- **What to produce**
Where a line of the data below has the string "proline", copy that line.

- **Stored data entries**
=== Begin Enclosure ===
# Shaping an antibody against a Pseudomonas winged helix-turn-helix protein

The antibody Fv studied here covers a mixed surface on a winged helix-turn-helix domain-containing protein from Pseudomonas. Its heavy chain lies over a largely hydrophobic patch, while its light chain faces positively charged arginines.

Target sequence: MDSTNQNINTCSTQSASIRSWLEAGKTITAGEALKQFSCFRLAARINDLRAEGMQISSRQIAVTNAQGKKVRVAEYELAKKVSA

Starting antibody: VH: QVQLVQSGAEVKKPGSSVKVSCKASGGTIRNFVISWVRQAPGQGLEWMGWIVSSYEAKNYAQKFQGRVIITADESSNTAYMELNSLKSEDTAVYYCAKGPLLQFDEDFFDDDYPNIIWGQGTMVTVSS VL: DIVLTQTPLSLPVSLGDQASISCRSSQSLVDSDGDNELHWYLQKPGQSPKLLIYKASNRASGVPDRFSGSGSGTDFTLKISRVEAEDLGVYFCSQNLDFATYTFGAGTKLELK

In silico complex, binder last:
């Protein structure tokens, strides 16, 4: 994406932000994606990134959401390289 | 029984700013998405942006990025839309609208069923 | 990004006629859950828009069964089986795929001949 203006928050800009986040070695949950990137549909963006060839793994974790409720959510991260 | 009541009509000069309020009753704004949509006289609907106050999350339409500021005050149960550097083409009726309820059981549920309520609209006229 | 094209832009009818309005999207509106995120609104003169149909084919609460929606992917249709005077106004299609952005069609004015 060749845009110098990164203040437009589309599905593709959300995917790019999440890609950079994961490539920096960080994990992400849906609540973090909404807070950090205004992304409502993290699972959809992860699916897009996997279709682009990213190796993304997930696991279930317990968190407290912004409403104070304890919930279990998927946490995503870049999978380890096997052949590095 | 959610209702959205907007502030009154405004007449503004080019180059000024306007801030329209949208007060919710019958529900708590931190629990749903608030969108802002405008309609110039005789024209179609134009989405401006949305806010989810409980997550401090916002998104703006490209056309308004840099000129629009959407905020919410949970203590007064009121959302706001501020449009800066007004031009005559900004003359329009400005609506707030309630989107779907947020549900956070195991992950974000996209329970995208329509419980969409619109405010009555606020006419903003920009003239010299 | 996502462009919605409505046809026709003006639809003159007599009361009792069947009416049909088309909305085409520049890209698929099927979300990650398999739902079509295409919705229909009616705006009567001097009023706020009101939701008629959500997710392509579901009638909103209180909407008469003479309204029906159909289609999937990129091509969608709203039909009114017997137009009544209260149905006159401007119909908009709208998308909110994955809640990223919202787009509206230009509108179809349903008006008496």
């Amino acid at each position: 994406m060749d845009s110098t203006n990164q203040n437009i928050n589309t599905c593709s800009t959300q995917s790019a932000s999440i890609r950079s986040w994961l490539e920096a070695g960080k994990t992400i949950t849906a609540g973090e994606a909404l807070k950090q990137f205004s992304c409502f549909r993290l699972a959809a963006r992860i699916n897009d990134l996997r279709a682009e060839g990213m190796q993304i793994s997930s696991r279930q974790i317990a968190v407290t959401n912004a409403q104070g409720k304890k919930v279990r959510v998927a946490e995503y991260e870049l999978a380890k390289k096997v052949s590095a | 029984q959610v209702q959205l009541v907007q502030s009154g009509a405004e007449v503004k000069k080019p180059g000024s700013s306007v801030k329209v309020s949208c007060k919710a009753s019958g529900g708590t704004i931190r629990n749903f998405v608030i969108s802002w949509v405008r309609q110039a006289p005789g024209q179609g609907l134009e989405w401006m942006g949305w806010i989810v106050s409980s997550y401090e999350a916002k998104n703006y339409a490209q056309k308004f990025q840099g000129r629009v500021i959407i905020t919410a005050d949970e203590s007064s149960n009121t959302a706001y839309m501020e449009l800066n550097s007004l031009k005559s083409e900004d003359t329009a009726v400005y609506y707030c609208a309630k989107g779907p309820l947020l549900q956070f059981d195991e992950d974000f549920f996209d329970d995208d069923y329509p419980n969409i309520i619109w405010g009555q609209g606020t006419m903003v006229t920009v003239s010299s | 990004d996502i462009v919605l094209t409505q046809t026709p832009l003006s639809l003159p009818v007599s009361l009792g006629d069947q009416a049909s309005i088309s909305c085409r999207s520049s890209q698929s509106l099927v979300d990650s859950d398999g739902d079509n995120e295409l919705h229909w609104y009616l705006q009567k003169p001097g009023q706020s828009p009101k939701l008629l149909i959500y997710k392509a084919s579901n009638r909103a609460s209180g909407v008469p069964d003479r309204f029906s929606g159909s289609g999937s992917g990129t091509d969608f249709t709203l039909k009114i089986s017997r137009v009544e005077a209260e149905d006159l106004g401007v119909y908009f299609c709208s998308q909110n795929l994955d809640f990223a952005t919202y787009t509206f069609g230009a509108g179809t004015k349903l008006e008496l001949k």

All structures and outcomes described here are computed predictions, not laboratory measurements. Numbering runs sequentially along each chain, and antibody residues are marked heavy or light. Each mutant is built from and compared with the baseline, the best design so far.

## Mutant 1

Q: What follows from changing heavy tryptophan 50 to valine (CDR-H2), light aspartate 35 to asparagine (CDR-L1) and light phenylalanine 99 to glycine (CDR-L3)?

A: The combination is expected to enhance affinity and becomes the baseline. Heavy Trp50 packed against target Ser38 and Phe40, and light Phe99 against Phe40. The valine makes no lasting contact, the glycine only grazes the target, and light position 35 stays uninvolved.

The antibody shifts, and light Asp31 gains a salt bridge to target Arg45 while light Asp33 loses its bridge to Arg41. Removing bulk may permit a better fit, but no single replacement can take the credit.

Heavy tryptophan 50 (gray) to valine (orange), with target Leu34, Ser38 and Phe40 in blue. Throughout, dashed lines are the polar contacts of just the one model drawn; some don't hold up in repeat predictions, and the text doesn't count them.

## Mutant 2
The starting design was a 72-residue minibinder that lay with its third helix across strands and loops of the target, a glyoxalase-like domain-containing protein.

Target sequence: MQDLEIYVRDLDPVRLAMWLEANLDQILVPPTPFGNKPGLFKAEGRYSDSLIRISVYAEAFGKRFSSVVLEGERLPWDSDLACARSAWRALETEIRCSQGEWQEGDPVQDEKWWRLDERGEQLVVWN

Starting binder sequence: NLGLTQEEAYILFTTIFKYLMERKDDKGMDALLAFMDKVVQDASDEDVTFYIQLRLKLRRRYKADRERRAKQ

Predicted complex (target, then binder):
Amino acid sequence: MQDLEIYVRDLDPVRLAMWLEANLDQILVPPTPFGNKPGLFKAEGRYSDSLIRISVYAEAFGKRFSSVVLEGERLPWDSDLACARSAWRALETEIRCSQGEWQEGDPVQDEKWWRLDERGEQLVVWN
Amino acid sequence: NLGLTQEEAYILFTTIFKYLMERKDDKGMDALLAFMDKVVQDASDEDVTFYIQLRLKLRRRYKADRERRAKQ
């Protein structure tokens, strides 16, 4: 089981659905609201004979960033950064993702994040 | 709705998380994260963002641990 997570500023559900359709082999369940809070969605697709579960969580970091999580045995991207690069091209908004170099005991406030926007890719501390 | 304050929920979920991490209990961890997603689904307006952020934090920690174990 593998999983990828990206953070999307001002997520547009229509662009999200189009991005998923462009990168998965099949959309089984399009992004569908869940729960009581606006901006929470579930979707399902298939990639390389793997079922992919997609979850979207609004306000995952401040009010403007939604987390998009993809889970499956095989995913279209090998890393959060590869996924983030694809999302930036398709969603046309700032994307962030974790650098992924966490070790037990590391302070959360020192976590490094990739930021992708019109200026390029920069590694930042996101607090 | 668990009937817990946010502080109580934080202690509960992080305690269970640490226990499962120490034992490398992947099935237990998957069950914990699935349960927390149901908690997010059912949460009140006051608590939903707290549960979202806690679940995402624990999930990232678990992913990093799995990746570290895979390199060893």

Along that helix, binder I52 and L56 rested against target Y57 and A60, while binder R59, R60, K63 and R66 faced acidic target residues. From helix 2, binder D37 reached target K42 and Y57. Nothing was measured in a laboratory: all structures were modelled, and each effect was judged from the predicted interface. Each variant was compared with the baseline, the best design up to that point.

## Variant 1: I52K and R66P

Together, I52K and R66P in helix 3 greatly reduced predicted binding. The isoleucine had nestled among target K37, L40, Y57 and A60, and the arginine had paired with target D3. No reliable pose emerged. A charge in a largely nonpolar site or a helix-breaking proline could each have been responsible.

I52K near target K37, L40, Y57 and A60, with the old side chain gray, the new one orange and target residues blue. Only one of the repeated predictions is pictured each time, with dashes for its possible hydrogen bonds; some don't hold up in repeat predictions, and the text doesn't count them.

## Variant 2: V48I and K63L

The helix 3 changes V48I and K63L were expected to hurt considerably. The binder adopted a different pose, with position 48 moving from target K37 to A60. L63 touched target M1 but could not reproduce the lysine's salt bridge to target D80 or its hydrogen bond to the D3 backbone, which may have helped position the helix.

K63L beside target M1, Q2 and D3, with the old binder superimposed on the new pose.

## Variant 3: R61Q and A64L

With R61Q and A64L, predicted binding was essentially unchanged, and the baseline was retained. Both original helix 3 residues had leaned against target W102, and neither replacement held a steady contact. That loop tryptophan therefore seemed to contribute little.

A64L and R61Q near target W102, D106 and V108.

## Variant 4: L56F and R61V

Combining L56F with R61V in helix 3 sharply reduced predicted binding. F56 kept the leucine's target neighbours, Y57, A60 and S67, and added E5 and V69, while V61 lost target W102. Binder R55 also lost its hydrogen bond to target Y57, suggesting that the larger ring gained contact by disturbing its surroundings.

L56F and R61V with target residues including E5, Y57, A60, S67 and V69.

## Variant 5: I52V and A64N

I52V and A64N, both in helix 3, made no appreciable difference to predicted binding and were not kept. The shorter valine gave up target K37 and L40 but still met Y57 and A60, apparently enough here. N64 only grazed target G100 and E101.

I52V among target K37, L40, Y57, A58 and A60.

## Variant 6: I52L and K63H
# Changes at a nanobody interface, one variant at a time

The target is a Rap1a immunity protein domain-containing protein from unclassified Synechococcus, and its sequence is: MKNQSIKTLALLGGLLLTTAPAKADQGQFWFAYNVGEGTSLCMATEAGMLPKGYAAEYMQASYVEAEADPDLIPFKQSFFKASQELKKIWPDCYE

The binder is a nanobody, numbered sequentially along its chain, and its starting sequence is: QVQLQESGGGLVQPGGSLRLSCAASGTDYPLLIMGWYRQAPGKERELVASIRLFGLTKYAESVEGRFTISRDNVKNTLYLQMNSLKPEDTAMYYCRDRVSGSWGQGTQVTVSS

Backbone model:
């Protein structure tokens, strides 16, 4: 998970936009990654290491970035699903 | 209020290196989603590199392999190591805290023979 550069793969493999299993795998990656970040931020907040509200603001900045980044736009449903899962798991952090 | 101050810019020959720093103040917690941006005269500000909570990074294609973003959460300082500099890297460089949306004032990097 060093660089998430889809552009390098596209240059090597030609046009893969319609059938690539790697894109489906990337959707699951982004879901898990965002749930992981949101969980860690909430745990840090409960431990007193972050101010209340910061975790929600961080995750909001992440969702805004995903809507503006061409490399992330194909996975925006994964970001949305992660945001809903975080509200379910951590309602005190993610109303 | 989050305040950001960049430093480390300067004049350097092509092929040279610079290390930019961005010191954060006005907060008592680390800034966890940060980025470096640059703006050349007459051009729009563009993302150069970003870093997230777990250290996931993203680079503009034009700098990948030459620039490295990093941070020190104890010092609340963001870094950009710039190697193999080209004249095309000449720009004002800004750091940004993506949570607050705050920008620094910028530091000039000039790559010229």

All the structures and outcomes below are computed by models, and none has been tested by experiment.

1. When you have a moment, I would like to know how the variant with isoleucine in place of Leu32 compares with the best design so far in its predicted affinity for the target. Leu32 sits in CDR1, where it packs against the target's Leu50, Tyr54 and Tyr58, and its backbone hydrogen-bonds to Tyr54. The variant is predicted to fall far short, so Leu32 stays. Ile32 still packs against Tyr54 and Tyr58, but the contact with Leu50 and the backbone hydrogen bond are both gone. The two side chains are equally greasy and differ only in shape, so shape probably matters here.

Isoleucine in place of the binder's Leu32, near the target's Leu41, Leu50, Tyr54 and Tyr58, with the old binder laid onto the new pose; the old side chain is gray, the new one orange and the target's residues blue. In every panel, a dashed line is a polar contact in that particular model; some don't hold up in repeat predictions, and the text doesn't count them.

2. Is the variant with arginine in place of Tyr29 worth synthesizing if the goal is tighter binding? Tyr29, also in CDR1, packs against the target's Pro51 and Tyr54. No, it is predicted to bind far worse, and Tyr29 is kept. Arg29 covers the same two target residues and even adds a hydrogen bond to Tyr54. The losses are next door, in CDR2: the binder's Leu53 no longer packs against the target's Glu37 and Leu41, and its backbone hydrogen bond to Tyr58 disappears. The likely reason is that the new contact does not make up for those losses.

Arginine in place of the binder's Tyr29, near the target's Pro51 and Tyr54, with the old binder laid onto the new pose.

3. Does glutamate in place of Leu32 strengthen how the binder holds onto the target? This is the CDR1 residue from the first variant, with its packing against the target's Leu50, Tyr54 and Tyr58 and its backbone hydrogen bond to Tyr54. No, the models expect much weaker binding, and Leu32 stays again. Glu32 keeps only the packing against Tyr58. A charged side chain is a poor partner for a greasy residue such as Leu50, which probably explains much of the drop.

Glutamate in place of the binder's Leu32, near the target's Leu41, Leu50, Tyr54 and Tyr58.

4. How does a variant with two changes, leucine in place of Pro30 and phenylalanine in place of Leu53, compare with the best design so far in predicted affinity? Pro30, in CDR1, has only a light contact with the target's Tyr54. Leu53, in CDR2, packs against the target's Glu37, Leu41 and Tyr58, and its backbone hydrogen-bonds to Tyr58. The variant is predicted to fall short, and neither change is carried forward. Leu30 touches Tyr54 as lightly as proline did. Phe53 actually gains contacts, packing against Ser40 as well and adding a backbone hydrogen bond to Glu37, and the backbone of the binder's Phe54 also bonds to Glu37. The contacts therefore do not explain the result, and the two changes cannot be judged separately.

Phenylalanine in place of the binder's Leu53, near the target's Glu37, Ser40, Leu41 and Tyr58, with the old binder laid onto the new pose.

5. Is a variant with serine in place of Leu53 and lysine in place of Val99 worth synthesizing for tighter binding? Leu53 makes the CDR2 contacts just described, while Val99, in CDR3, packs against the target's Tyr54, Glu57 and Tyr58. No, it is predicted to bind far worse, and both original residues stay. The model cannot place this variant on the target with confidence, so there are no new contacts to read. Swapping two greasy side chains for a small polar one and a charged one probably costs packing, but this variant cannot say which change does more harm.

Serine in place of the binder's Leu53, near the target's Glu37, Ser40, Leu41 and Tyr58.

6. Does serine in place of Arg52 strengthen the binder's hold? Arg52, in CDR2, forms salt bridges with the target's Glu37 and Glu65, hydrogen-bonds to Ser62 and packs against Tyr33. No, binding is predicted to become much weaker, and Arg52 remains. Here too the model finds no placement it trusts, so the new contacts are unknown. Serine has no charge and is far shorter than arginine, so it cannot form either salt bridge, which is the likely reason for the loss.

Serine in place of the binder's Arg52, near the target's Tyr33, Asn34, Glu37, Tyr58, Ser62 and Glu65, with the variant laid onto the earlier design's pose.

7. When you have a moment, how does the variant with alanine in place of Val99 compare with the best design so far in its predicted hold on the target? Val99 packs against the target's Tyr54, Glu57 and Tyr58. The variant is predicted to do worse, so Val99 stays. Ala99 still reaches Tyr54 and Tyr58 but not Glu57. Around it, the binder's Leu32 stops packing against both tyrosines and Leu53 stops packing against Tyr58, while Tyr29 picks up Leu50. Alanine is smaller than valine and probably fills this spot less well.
=== End Enclosure ===
- **Written answer**
Together, I52K and R66P in helix 3 greatly reduced predicted binding. The isoleucine had nestled among target K37, L40, Y57 and A60, and the arginine had paired with target D3. No reliable pose emerged. A charge in a largely nonpolar site or a helix-breaking proline could each have been responsible.
4. How does a variant with two changes, leucine in place of Pro30 and phenylalanine in place of Leu53, compare with the best design so far in predicted affinity? Pro30, in CDR1, has only a light contact with the target's Tyr54. Leu53, in CDR2, packs against the target's Glu37, Leu41 and Tyr58, and its backbone hydrogen-bonds to Tyr58. The variant is predicted to fall short, and neither change is carried forward. Leu30 touches Tyr54 as lightly as proline did. Phe53 actually gains contacts, packing against Ser40 as well and adding a backbone hydrogen bond to Glu37, and the backbone of the binder's Phe54 also bonds to Glu37. The contacts therefore do not explain the result, and the two changes cannot be judged separately.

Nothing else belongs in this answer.